1. Using HashMap: :new – (Create Empty, Then Add Data)

This is like buying an empty notebook and writing names and marks into it later.

• HashMap: :new() creates an empty HashMap.
• insert(key, value) adds data into it.
• The mut keyword is used because we are modifying the HashMap.

For example:

use std::collections::HashMap;

fn main() {
    // Create an empty HashMap to store city names and their populations
    let mut city_population = HashMap::new();

    // Add data to it
    city_population.insert("Delhi", 19800000);
    city_population.insert("Tokyo", 37400000);
    city_population.insert("Paris", 11000000);

    // Display the data
    println!("City populations: {:?}", city_population);
}

Output:

City populations: {"Tokyo": 37400000, "Delhi": 19800000, "Paris": 11000000}

• Here you can see that we created an empty HashMap named city_population and then inserted city names (keys) and their populations (values) one by one.

2. Using from() or collect() – (Create With Data Immediately)

This is like buying a notebook that already has notes written inside.

Example code:

use std::collections::HashMap;

fn main() {
    // Create a HashMap with predefined country-capital pairs
    let countries: HashMap<&str, &str> = 
        [("India", "New Delhi"), ("Japan", "Tokyo"), ("France", "Paris")]
        .into_iter()
        .collect();

    // Display the HashMap
    println!("Countries and Capitals: {:?}", countries);
}

Output:

Countries and Capitals: {"Japan": "Tokyo", "India": "New Delhi", "France": "Paris"}

• In this code, we directly created a HashMap of countries with data already present, so there is no need to use .insert() later.

How To Access Values in a HashMap?

We can easily access a value using the following methods. Rust provides two main ways to access values from a HashMap:

1) .get() Method

Get() method returns an Option<&V>. It means it gives you a value (Some) or nothing (None) if the key doesn’t exist.

Code example:

use std::collections::HashMap;

fn main() {
    // Create a HashMap storing student names and their grades
    let mut grades = HashMap::new();
    grades.insert("Amit", 88);
    grades.insert("Sneha", 92);

    // Try to access a grade safely using .get()
    match grades.get("Sneha") {
        Some(&marks) => println!("Sneha's grade is {}", marks),
        None => println!("No grade found for Sneha"),
    }

    // Try accessing a key that doesn’t exist
    match grades.get("Rahul") {
        Some(&marks) => println!("Rahul's grade is {}", marks),
        None => println!("No grade found for Rahul"),
    }
}

Output:

Sneha's grade is 92
No grade found for Rahul

Explanation:

• When the key “Sneha” is present, .get() returns Some(92).
• When “Rahul” is not present, .get() returns None, so we can safely handle it.

2) Direct Indexing

We can also access a value by using square brackets [ ] just like an array.
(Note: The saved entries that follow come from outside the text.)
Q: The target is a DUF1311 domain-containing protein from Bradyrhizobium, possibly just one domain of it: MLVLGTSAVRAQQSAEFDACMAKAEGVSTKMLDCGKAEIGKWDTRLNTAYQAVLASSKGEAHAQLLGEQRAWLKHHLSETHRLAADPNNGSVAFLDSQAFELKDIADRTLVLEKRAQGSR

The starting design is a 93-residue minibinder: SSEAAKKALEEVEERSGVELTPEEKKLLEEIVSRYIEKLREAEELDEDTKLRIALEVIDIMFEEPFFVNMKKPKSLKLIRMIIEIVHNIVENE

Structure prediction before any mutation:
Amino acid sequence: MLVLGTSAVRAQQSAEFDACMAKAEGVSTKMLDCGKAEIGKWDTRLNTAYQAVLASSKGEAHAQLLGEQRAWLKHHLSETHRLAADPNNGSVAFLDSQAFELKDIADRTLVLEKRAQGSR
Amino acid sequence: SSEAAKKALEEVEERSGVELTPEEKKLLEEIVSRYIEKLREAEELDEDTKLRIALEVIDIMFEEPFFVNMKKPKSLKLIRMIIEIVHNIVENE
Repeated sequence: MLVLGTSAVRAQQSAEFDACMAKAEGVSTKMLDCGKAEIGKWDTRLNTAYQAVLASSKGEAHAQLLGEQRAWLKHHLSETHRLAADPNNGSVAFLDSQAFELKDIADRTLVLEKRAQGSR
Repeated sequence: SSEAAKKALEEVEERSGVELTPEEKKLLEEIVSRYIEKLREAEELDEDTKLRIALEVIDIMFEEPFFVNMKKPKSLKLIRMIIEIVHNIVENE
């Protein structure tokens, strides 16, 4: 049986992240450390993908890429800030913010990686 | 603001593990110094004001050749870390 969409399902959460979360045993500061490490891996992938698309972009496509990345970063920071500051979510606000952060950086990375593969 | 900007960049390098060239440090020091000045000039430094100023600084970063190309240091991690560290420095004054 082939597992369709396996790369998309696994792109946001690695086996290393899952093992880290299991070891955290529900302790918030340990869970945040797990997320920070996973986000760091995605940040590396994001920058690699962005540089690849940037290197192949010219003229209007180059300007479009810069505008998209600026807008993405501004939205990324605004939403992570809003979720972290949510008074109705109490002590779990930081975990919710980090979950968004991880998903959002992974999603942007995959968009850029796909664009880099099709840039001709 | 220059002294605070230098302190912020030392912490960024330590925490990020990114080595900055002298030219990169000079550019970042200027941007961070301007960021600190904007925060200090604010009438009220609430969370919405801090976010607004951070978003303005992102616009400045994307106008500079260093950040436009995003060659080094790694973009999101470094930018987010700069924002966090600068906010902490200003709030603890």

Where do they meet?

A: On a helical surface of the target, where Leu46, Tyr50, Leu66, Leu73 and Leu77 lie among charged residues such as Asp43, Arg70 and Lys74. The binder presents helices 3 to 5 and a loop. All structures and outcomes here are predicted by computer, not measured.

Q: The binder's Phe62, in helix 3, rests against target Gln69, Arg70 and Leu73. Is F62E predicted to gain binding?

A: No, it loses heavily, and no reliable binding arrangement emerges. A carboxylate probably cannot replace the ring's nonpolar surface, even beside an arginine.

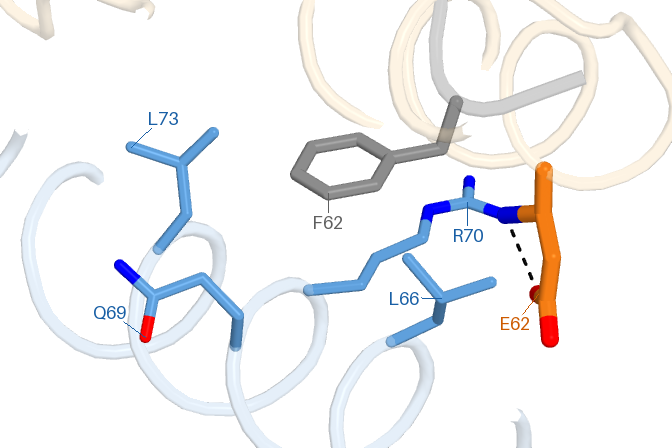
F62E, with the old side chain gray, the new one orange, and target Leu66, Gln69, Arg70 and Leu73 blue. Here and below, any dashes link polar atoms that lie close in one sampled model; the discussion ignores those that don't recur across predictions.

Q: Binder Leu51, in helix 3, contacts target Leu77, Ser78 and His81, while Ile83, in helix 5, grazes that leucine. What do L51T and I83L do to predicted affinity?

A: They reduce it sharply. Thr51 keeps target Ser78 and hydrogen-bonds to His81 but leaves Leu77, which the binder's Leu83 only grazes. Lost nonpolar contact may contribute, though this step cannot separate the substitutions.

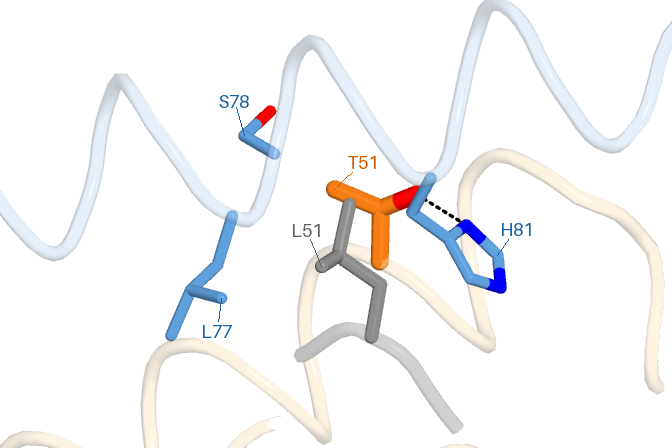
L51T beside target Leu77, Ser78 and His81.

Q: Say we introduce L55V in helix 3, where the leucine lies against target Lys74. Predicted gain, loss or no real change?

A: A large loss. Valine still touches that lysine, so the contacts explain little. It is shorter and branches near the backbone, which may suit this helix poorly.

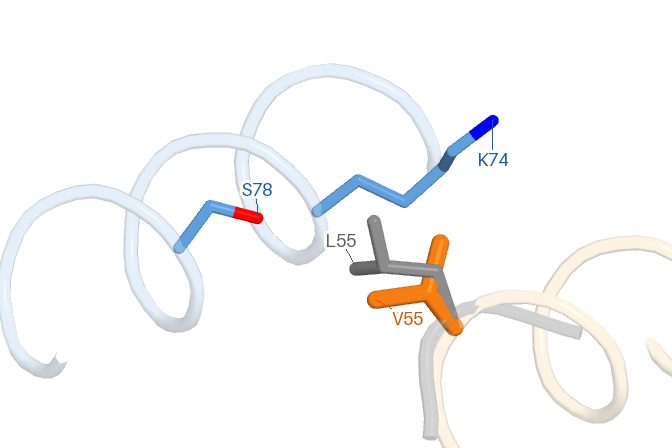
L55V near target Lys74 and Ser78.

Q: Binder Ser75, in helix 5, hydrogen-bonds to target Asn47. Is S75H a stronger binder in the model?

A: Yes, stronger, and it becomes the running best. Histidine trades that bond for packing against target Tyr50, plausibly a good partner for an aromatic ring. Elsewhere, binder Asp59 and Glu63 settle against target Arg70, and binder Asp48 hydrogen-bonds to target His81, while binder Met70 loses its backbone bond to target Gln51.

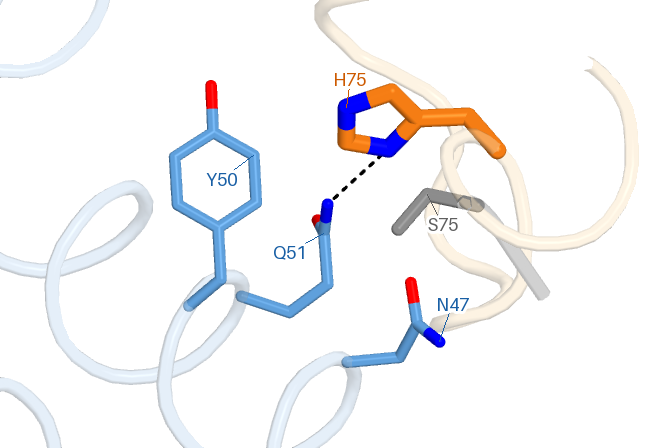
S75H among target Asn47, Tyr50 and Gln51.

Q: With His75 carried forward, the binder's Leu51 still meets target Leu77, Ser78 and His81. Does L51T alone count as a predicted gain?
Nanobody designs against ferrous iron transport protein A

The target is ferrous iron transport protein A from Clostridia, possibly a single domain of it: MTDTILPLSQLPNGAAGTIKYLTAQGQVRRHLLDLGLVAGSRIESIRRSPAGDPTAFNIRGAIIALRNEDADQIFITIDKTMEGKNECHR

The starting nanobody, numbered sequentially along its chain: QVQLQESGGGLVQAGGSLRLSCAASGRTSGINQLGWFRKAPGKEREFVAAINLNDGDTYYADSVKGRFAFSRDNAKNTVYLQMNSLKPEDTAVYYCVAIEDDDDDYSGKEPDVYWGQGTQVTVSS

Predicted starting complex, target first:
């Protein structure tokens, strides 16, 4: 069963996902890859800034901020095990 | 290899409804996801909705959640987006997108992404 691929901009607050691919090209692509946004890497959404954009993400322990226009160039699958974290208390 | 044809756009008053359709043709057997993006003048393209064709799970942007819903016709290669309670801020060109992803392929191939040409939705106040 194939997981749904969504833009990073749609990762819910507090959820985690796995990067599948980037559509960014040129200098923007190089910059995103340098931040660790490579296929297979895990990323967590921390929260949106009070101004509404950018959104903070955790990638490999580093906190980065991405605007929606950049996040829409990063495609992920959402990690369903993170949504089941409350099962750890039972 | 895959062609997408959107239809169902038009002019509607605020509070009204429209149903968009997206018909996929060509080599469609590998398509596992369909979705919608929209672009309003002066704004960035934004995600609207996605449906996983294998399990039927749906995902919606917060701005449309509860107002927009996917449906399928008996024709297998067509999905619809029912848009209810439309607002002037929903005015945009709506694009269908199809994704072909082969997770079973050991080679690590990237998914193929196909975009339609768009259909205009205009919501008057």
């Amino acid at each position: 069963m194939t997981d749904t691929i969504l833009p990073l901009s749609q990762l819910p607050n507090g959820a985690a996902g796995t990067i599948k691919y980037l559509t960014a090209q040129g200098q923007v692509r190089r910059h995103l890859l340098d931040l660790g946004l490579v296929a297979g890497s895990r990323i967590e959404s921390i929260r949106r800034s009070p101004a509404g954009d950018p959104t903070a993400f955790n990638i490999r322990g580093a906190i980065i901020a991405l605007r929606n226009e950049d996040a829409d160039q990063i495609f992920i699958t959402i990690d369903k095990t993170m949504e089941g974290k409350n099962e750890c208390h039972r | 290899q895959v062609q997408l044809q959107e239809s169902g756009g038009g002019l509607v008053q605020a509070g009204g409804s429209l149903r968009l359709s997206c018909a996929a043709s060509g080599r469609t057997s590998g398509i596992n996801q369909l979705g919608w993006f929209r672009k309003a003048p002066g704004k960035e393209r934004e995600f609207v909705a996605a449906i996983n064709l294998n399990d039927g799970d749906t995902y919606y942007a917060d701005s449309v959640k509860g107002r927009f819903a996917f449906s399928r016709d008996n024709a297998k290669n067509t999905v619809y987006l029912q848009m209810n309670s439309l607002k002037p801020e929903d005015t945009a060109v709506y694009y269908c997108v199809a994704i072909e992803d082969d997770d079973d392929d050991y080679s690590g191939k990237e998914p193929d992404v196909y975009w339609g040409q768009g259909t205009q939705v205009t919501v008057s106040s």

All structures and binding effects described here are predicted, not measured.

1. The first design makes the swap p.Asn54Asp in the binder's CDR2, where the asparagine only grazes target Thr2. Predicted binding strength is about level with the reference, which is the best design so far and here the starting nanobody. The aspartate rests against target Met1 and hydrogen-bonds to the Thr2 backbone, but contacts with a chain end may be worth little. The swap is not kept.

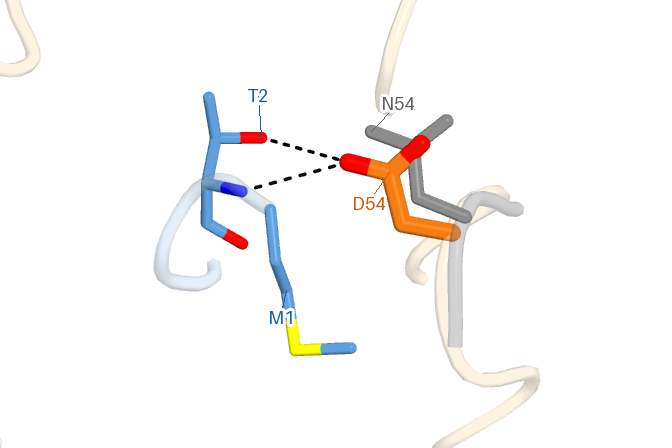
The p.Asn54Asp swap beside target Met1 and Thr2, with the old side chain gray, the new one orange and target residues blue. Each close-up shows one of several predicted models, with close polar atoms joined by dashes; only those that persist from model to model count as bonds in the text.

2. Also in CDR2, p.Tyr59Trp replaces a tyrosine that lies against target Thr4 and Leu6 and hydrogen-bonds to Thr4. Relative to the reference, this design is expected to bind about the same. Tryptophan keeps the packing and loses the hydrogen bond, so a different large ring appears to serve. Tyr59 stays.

But if the key doesn’t exist, the program will crash.

Simple code example:

use std::collections::HashMap;

fn main() {
    // Create a HashMap of fruits and their prices
    let mut prices = HashMap::new();
    prices.insert("Apple", 120);
    prices.insert("Banana", 60);

    // Access values directly using indexing
    println!("Price of Apple: {}", prices["Apple"]);   
    println!("Price of Banana: {}", prices["Banana"]); 

    // This will panic because "Mango" key does not exist
    // println!("Price of Mango: {}", prices["Mango"]);
}

Output:

Price of Apple: 120
Price of Banana: 60

How To Modify a HashMap?

We can modify values or add/remove entries in a HashMap.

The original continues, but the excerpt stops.